### ACTION ITEM
The stretch from the line with "Designer: Predicted binding is reduced" through the line with "Interviewer: Suppose we" in the records below: write it out exactly, and nothing else.

§ §

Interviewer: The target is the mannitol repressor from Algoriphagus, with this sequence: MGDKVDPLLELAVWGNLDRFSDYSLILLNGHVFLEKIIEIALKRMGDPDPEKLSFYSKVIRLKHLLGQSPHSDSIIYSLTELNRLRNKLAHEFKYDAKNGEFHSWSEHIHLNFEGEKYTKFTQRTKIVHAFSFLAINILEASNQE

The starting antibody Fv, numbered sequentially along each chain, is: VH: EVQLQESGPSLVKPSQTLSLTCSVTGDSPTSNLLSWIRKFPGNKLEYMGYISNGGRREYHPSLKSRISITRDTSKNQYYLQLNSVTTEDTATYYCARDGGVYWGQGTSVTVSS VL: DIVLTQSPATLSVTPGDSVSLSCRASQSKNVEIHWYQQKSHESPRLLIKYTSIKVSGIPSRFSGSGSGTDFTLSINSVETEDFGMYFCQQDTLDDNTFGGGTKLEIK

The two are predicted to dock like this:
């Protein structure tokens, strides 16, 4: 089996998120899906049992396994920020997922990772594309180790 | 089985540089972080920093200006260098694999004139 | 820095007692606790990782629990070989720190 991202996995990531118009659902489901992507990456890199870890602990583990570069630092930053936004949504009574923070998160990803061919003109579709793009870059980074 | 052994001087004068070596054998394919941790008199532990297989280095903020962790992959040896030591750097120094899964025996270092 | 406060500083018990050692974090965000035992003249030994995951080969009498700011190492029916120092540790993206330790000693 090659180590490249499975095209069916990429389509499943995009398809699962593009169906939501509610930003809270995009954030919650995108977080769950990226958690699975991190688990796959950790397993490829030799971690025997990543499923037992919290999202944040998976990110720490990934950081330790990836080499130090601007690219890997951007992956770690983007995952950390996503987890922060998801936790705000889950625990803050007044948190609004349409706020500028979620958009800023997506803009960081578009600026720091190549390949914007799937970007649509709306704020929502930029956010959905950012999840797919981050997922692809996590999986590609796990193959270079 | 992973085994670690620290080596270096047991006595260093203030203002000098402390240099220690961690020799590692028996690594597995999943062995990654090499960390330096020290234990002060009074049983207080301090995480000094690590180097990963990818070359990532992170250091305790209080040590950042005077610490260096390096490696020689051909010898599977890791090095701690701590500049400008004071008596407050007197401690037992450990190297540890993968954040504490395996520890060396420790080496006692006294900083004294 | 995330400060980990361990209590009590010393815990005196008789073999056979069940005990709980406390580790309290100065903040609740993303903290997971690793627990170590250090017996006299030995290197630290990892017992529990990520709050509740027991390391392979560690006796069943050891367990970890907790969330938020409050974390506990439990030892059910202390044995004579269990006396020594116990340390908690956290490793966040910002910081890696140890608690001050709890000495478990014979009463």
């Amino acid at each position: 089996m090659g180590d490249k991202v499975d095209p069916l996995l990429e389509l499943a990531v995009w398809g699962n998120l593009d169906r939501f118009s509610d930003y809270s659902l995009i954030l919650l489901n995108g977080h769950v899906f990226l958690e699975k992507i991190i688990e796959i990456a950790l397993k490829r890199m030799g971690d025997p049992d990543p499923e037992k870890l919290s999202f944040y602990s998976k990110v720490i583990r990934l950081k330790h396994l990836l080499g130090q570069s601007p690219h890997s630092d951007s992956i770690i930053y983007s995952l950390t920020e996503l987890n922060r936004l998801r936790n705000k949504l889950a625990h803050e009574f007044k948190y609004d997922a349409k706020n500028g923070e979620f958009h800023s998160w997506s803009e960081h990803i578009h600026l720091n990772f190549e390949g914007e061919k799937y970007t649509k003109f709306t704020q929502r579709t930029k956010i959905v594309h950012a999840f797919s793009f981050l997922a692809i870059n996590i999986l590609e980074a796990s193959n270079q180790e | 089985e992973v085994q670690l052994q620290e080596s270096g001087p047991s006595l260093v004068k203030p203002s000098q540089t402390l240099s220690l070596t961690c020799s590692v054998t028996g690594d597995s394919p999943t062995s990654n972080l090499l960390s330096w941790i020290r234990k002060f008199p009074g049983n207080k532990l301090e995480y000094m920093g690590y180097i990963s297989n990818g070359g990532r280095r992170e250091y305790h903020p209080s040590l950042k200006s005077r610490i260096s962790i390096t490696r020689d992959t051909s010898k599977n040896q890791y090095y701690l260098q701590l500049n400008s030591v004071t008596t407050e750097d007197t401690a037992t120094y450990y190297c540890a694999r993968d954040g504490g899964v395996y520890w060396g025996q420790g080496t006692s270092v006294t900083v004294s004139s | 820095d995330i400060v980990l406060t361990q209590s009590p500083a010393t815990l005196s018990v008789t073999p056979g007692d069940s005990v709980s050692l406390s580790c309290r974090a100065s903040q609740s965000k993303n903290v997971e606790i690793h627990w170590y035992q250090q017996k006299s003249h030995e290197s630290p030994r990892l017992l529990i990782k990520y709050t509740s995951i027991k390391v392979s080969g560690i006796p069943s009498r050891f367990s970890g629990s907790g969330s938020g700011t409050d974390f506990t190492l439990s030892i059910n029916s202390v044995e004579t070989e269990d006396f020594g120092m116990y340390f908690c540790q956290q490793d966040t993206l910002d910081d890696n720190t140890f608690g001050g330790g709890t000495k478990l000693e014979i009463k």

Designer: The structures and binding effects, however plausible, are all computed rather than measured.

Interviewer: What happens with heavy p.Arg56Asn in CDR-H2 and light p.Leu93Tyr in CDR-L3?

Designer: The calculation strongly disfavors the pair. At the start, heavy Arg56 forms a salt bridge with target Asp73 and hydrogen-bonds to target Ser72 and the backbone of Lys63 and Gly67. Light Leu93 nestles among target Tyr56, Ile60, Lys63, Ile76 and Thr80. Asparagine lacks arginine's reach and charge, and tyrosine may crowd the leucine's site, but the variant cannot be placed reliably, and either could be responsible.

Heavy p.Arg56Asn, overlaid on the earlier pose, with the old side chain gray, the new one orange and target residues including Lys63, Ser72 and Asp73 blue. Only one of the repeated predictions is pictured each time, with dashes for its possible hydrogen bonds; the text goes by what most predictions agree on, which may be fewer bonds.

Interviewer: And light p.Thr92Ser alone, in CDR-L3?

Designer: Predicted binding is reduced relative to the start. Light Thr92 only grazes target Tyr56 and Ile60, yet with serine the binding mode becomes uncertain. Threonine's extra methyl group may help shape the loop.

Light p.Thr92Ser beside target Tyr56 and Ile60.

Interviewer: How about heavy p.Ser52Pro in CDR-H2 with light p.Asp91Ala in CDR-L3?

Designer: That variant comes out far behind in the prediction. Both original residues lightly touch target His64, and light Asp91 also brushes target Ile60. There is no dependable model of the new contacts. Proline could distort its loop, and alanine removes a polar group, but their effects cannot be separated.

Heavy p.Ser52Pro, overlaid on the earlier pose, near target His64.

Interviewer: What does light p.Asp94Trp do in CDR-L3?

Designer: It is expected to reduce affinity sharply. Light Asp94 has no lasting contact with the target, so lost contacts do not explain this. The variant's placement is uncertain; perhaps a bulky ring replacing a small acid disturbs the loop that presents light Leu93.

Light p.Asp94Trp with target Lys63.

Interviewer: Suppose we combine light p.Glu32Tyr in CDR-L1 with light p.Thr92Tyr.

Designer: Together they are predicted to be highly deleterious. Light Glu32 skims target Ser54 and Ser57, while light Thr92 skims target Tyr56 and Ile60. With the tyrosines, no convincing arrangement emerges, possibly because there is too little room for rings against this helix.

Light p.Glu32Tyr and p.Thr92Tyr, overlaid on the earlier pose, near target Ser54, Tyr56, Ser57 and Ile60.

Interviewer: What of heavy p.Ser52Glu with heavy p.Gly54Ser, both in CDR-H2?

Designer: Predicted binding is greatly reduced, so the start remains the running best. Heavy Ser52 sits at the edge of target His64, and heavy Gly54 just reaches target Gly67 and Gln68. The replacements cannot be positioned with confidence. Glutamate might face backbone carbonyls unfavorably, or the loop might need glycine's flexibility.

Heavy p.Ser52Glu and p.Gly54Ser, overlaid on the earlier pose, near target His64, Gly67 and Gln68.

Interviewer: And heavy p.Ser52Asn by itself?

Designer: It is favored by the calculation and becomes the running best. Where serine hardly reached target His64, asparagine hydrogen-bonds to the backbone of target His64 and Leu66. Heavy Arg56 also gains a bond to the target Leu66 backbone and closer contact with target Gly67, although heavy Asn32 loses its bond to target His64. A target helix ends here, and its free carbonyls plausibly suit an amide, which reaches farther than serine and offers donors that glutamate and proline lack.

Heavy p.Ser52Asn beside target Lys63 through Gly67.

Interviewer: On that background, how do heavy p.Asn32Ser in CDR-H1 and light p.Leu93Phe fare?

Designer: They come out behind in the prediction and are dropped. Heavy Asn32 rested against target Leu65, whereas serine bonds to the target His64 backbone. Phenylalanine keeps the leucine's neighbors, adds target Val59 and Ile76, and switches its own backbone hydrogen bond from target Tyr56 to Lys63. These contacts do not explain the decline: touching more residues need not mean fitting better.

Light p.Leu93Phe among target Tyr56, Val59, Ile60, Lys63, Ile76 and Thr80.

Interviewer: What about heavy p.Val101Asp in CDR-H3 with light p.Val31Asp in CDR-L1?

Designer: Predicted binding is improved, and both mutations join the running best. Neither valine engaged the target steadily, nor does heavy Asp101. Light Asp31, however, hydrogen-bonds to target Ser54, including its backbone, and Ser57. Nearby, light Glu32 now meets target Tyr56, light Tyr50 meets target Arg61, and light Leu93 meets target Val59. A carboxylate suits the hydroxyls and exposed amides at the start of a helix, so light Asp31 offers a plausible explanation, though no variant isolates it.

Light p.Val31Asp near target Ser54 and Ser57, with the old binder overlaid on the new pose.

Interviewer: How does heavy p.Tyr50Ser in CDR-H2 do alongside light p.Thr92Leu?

§ §

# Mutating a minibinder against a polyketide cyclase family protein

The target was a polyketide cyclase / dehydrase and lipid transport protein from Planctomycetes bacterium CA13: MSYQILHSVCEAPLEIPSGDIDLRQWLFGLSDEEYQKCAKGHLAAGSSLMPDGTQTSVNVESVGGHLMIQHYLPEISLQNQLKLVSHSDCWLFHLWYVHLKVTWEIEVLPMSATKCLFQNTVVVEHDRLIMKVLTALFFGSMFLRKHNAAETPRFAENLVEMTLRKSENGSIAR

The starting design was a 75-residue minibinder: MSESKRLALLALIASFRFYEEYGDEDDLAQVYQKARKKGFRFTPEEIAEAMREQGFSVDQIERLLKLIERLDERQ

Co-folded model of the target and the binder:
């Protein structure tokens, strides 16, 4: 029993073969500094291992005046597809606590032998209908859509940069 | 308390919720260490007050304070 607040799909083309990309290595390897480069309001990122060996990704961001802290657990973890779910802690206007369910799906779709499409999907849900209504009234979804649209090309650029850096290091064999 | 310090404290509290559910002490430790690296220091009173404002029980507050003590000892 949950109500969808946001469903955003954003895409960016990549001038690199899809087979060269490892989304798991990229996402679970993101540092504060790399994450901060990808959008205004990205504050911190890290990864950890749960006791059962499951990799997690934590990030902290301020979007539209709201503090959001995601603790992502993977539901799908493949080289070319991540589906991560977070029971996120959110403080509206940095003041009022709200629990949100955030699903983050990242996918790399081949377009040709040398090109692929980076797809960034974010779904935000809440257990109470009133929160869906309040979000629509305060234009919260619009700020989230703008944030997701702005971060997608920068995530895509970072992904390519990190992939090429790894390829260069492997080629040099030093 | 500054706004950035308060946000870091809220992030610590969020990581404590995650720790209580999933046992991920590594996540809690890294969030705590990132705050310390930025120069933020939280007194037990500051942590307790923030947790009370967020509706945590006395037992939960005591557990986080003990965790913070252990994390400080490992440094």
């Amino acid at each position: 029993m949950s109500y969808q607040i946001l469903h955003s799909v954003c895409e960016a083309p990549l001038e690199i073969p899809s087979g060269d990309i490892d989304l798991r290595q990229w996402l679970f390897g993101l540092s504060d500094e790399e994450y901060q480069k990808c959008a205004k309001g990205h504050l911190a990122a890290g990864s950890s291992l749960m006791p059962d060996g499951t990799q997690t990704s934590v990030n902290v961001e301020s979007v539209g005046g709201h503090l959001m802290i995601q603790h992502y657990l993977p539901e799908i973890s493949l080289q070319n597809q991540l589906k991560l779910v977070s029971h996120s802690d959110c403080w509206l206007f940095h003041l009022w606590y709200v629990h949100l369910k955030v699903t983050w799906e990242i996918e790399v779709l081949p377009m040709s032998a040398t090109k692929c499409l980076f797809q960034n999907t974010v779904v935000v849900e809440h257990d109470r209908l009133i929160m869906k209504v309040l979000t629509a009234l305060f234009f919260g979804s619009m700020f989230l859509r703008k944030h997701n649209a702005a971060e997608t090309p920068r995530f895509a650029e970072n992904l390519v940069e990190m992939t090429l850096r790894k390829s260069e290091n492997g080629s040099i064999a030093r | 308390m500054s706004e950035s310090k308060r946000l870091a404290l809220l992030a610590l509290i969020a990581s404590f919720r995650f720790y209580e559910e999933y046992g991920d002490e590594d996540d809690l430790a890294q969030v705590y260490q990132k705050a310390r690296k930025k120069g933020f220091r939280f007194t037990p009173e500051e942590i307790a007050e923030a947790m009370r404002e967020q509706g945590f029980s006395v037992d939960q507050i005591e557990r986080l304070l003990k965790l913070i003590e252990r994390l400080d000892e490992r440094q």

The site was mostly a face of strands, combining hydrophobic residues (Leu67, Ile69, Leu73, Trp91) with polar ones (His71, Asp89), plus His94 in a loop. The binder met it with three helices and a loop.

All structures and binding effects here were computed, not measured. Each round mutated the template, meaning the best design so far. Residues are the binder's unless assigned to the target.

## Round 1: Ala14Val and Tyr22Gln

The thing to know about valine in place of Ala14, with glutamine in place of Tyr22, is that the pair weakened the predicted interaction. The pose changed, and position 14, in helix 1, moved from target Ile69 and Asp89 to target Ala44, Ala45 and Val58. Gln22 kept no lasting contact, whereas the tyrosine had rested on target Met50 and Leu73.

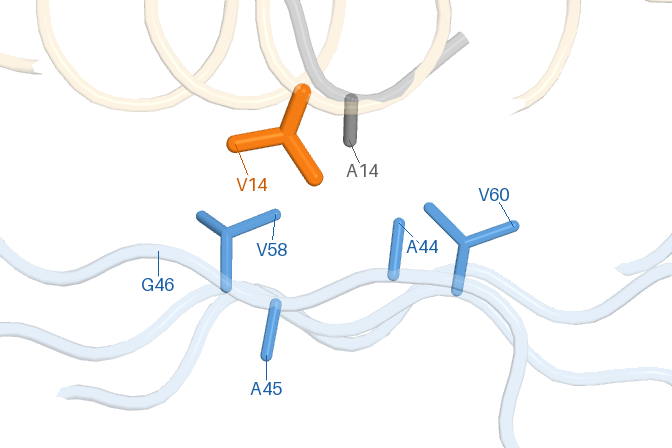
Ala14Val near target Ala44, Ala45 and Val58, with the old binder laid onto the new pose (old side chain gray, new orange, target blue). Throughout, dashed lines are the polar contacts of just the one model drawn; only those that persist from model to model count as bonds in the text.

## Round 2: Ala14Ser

§ §

### OUTPUT BELOW
Designer: Predicted binding is reduced relative to the start. Light Thr92 only grazes target Tyr56 and Ile60, yet with serine the binding mode becomes uncertain. Threonine's extra methyl group may help shape the loop.

Light p.Thr92Ser beside target Tyr56 and Ile60.

Interviewer: How about heavy p.Ser52Pro in CDR-H2 with light p.Asp91Ala in CDR-L3?

Designer: That variant comes out far behind in the prediction. Both original residues lightly touch target His64, and light Asp91 also brushes target Ile60. There is no dependable model of the new contacts. Proline could distort its loop, and alanine removes a polar group, but their effects cannot be separated.

Heavy p.Ser52Pro, overlaid on the earlier pose, near target His64.

Interviewer: What does light p.Asp94Trp do in CDR-L3?

Designer: It is expected to reduce affinity sharply. Light Asp94 has no lasting contact with the target, so lost contacts do not explain this. The variant's placement is uncertain; perhaps a bulky ring replacing a small acid disturbs the loop that presents light Leu93.

Light p.Asp94Trp with target Lys63.

Interviewer: Suppose we combine light p.Glu32Tyr in CDR-L1 with light p.Thr92Tyr.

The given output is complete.